Les accords ont été finalement signés le 20 mars dernier, mais Brunot Lafont qui prétendait prendre la tête du nouveau consortium a été contraint par Holcim à revoir ses ambitions à la baisse. Il se contente désormais du poste de coprésident non exécutif. La fusion entre « égaux » n’a pas eu lieu, Holcim a finalement imposé toutes les règles, en prévenant même Lafont que « faute d’accord » sur ses exigences, la fusion ne se fera pas.

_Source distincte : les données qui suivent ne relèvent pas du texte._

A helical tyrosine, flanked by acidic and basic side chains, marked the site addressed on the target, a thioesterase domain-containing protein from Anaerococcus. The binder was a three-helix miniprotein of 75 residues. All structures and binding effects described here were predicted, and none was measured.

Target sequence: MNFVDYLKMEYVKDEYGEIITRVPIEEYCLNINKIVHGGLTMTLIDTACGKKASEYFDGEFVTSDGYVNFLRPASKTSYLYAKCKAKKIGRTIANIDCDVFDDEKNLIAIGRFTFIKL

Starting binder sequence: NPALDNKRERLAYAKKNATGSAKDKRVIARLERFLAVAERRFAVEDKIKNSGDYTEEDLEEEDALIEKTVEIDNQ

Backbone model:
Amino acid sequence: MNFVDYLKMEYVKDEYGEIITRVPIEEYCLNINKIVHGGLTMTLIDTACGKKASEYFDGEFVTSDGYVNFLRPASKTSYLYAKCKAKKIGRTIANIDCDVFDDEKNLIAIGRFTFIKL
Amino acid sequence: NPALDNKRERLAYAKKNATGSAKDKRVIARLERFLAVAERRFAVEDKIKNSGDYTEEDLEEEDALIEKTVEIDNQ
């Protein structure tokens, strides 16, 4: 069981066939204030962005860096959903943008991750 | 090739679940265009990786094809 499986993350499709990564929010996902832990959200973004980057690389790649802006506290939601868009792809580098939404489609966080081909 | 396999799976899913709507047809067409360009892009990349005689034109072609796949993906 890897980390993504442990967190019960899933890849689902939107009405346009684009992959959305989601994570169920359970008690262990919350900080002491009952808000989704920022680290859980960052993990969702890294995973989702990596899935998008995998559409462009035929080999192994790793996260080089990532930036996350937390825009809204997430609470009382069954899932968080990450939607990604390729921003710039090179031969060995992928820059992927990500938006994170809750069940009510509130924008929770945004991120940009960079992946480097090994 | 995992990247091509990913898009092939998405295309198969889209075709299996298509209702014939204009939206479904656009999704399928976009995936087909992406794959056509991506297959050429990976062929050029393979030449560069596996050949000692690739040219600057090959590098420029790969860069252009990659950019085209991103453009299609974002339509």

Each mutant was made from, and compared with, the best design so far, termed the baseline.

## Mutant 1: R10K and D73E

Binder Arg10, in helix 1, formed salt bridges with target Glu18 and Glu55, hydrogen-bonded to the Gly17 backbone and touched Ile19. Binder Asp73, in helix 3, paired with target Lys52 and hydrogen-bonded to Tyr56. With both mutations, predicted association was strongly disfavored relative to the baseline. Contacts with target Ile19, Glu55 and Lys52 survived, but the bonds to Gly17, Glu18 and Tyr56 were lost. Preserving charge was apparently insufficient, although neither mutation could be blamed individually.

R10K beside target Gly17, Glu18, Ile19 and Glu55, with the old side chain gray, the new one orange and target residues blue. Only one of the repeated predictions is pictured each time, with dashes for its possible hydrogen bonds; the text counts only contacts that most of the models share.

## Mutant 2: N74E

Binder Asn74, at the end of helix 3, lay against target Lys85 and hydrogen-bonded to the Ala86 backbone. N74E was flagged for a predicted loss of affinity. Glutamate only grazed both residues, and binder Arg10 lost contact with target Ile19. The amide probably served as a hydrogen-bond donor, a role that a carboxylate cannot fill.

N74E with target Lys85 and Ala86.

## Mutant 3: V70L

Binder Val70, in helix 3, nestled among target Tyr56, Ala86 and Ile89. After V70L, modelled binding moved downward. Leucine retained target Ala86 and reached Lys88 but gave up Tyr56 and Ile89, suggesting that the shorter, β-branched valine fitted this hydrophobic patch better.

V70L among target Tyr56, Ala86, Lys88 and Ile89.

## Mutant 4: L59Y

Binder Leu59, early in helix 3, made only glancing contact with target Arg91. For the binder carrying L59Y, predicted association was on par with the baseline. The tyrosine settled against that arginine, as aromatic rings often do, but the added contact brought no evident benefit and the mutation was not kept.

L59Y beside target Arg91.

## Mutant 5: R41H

D’après les médias français, les grands actionnaires de Lafarge ont compris que seule cette fusion devait permette au groupe de mieux tenir le choc faces aux cimentiers des pays émergents qui montent en puissance, et de réaliser des économies d’échelles estimées à termes à 1,4 milliards d’euros par an. A son corps défendant, Lafont s’est plié aux exigences de Holcim, qui détient désormais 55% des actions du consortium Lafarge Holcim, contre 45% pour Lafarge. Le président du consortium, Eric Olsen, a été choisi par Lafarge, mais son choix devait être validé par Holcim.

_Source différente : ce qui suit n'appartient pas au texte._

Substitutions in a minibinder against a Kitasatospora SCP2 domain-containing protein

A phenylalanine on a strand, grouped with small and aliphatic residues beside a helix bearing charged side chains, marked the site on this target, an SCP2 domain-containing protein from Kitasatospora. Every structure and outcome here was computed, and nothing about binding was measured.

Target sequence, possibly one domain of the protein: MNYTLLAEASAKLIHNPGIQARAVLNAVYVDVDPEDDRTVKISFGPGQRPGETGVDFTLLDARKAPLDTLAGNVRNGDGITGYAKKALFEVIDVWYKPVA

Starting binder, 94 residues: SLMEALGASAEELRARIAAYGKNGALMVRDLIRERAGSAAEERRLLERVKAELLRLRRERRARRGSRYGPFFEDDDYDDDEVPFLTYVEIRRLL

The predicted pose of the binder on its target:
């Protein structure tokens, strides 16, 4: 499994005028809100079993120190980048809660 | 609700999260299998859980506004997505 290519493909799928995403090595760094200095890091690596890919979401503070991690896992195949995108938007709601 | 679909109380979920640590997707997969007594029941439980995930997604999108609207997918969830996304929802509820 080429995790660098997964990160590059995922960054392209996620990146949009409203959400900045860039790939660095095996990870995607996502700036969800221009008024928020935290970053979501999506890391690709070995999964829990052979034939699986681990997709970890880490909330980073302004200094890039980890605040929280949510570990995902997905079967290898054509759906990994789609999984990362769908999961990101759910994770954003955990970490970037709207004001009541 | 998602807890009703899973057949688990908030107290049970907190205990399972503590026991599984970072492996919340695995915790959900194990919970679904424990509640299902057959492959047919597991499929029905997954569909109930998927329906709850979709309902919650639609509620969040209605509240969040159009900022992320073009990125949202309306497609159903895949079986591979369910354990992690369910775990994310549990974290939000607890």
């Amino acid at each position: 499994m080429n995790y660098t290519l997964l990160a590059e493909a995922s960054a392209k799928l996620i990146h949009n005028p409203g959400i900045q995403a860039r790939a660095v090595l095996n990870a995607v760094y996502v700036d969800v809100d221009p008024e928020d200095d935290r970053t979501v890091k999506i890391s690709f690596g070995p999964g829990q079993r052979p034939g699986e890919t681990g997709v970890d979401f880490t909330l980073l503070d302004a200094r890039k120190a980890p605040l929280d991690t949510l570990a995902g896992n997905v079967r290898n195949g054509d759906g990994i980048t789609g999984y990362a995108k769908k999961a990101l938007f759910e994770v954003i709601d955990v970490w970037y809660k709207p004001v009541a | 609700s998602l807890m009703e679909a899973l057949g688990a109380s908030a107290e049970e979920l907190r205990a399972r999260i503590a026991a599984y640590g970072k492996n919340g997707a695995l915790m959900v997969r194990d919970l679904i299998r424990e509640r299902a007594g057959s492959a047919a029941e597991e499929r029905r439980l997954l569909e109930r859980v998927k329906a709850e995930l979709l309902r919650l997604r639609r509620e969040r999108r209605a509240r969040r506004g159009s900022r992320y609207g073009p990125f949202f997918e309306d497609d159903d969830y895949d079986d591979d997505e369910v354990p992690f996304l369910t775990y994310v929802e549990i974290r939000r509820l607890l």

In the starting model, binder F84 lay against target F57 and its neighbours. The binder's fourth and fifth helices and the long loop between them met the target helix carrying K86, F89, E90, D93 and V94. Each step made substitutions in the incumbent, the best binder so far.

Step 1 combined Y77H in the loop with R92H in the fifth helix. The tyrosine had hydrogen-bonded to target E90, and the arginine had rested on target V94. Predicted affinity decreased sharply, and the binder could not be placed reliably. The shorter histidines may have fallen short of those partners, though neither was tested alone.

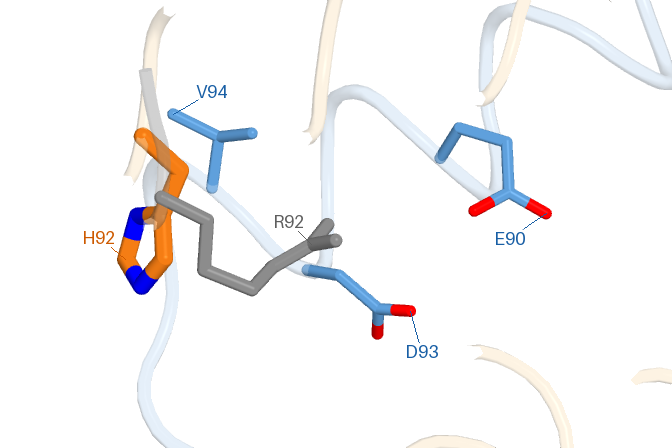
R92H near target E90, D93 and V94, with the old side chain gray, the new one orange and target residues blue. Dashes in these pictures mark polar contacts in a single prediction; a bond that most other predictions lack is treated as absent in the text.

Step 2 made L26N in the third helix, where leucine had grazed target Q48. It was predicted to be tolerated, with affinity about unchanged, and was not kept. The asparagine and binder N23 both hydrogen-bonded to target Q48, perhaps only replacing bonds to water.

Lafarge a donc cessé d’exister depuis plus d’un mois, laissant la place à Lafarge Holcim. Mais que devient sa dette, qui va la payer ? Tout laisse penser que la tricherie faite sur le prix du ciment au Cameroun participe de la technique de spoliation de l’Africain dont les Français sont passés maîtres depuis l’aube des temps, l’objectif ultime étant de renflouer les caisses, faisant ainsi payer aux Camerounais en particulier, et aux Africains de la sous-région en général, une dette qu’ils n’ont pas contractée, et qui n’a pas permis de leur bitumer une route, que des camions de ciment dégradent chaque jour.